*** Begin section ***
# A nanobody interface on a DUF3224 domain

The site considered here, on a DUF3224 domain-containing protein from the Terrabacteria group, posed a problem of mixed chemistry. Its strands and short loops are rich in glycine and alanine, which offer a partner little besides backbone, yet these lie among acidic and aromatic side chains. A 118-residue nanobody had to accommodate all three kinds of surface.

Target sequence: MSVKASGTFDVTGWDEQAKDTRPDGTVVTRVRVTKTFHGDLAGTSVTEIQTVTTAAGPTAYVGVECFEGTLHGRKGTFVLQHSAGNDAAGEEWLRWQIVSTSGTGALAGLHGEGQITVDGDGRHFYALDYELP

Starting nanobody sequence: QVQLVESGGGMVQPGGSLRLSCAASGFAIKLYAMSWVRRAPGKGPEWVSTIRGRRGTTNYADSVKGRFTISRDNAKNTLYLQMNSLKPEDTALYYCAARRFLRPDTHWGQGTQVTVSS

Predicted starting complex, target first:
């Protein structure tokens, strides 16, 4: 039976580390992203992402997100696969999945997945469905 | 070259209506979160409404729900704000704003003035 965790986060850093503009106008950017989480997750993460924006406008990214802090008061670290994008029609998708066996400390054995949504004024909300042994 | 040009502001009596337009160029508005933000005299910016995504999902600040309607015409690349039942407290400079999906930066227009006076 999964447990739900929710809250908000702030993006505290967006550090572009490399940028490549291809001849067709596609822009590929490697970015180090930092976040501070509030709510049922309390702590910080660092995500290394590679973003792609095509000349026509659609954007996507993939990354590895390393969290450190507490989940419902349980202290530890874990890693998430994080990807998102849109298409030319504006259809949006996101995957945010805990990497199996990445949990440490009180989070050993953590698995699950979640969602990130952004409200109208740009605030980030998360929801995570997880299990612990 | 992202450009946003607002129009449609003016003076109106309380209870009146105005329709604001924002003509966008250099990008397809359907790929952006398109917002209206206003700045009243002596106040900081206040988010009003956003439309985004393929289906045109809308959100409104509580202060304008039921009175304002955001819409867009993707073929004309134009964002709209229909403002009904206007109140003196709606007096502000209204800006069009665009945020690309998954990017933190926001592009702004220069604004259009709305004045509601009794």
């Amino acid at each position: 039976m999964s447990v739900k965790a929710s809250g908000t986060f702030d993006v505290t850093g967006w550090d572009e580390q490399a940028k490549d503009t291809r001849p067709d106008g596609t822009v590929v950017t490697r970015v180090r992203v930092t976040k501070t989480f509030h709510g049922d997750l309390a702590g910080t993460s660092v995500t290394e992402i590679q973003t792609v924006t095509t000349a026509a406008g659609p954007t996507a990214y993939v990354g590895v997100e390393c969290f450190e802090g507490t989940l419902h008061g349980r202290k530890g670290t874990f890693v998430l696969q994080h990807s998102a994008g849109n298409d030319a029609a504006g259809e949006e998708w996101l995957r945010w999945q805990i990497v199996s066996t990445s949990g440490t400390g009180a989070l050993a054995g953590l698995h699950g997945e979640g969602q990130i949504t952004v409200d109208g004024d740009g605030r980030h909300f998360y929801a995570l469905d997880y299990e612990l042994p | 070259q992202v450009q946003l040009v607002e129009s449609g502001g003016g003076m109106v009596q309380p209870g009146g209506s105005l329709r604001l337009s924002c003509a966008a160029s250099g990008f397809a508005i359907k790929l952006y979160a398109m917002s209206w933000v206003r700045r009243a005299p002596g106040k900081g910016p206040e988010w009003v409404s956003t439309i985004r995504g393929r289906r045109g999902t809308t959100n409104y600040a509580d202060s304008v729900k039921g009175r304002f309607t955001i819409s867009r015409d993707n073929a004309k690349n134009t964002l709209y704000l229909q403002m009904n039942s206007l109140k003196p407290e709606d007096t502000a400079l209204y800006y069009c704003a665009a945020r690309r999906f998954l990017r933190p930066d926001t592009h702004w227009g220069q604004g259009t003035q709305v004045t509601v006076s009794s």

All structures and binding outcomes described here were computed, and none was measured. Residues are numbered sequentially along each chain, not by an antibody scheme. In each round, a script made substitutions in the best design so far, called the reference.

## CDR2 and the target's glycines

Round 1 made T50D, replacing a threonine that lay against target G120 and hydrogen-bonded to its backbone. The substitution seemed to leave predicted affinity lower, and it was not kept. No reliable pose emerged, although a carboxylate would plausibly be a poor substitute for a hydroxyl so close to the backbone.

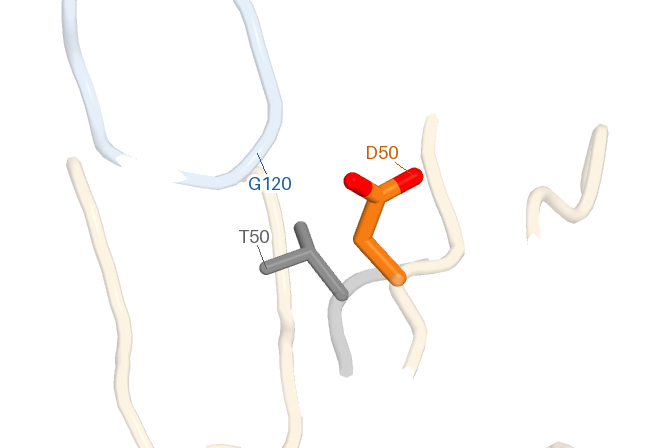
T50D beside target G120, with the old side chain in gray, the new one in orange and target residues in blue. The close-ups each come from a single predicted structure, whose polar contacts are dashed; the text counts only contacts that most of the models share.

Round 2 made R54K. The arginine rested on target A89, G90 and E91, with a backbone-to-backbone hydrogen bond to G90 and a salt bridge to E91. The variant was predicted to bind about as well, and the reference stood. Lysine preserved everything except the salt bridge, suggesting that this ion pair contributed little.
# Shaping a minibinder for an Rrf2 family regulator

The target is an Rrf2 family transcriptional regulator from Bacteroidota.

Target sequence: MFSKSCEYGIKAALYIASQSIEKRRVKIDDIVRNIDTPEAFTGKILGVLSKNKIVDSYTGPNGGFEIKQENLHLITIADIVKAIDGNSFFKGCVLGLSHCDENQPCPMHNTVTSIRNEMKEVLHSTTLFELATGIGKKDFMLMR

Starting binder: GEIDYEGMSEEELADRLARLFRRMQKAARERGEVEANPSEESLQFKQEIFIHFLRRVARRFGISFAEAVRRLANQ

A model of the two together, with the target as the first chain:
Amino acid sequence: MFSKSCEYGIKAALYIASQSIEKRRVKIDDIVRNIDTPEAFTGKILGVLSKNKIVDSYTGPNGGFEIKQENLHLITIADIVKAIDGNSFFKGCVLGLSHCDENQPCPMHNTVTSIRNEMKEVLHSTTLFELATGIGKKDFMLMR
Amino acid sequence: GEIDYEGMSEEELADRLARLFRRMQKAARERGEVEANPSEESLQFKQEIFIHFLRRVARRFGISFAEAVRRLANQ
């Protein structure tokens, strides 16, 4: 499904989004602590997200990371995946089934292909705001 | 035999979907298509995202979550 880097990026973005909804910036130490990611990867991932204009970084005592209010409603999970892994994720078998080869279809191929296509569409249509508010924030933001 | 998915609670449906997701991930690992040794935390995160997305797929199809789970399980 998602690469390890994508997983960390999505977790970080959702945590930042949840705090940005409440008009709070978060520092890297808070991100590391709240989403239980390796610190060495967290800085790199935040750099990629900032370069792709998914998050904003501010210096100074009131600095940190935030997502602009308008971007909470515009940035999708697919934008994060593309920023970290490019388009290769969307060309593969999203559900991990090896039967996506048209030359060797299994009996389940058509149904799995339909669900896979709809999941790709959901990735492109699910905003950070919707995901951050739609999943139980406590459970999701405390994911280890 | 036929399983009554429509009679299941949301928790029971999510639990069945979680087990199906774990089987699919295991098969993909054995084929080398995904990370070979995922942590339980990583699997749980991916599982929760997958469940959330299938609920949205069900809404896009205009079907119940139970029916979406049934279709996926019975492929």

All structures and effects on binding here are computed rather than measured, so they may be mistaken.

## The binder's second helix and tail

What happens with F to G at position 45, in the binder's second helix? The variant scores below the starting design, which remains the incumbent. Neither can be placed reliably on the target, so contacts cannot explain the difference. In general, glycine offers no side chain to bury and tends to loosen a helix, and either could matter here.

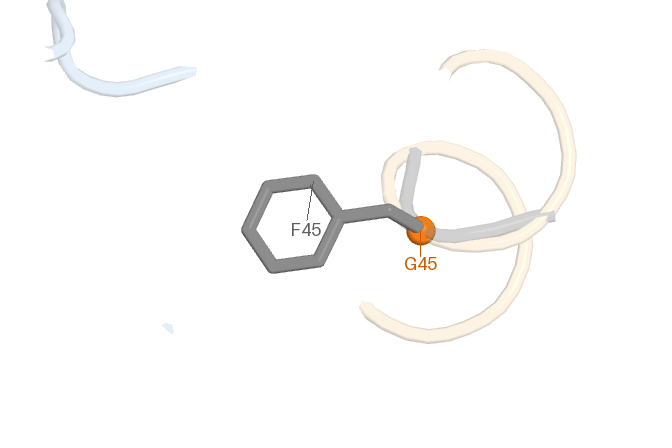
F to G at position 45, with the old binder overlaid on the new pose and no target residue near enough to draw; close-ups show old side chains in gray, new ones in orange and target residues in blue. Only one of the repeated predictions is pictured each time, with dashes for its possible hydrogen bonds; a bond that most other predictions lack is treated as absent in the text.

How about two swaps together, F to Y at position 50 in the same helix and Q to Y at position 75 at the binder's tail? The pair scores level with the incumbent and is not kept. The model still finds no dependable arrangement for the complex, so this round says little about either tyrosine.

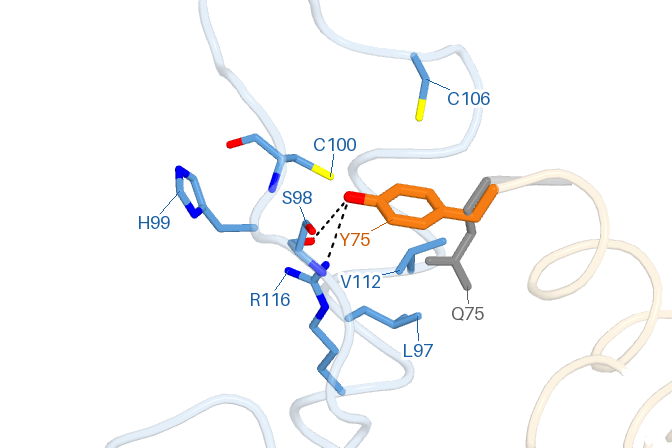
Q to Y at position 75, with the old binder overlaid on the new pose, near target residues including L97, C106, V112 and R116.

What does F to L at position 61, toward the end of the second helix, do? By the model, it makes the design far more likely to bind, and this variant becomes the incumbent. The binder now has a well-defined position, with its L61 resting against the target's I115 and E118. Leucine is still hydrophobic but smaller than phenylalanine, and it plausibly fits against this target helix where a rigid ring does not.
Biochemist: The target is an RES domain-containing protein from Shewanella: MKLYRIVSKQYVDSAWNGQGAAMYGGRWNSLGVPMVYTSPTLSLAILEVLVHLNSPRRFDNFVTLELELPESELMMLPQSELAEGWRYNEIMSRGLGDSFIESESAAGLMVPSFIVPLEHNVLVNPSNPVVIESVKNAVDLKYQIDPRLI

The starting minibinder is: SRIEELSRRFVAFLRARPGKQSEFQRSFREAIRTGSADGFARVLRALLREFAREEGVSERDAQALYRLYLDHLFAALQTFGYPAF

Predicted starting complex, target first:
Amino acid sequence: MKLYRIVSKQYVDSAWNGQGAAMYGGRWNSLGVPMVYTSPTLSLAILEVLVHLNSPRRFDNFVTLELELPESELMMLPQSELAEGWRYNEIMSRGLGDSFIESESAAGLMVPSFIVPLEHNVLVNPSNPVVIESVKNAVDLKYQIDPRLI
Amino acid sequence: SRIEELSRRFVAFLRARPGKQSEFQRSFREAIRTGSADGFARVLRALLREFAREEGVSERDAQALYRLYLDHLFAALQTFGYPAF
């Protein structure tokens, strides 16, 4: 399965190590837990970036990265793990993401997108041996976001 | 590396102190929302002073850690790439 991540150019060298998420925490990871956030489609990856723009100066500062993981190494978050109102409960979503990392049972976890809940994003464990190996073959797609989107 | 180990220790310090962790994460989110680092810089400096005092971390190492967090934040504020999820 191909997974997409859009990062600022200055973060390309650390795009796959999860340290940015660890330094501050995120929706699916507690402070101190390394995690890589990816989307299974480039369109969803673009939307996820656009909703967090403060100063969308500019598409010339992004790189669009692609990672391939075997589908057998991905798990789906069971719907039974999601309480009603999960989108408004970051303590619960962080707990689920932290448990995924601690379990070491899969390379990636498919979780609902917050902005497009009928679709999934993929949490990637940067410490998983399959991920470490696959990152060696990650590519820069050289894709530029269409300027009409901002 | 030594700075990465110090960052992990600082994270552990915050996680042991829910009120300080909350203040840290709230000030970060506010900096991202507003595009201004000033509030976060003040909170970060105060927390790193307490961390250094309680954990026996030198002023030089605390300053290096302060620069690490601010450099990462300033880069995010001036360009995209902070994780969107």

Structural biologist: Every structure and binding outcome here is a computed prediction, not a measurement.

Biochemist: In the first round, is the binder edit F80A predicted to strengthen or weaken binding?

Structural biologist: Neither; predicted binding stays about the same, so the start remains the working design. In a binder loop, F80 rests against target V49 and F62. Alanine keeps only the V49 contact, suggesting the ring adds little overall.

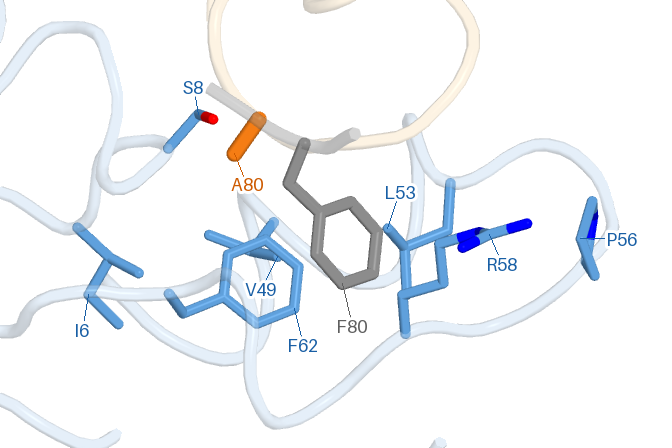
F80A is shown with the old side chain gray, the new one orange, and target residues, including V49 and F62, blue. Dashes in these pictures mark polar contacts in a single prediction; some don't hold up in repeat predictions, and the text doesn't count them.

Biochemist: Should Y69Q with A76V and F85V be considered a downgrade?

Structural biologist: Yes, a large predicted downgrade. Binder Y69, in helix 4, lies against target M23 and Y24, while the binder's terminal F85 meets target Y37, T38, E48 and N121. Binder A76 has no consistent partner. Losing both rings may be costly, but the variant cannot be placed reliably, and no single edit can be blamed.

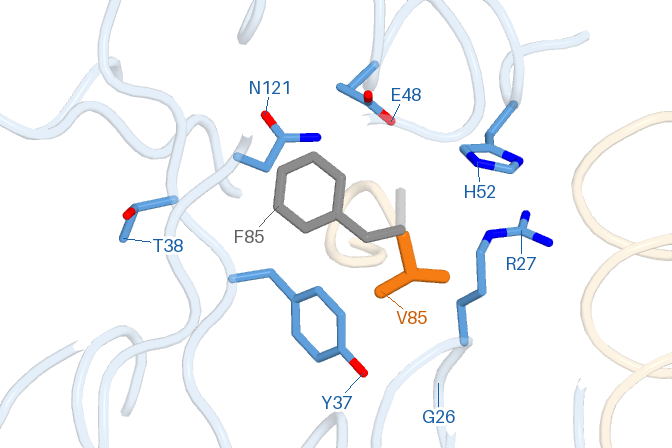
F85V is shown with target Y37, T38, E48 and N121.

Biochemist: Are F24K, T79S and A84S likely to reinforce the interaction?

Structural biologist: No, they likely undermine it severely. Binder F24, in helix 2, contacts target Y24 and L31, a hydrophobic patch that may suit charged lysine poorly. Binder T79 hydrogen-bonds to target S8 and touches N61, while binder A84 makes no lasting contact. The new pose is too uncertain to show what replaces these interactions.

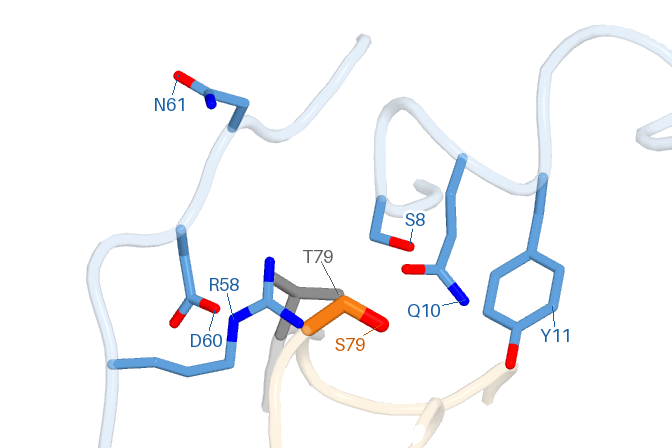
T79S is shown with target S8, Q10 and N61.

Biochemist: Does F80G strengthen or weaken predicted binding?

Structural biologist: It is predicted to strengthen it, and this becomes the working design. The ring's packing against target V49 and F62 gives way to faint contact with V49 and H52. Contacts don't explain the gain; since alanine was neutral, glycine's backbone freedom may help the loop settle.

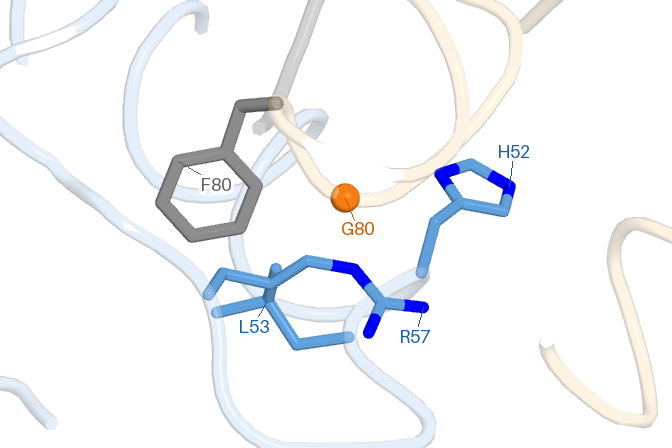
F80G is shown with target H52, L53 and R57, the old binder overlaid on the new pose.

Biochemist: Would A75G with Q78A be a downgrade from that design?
*** End section ***
#### Exercise directions:
Locate the string "near" in the listing above and copy every line where it occurs.

#### Reply:
F to G at position 45, with the old binder overlaid on the new pose and no target residue near enough to draw; close-ups show old side chains in gray, new ones in orange and target residues in blue. Only one of the repeated predictions is pictured each time, with dashes for its possible hydrogen bonds; a bond that most other predictions lack is treated as absent in the text.
Q to Y at position 75, with the old binder overlaid on the new pose, near target residues including L97, C106, V112 and R116.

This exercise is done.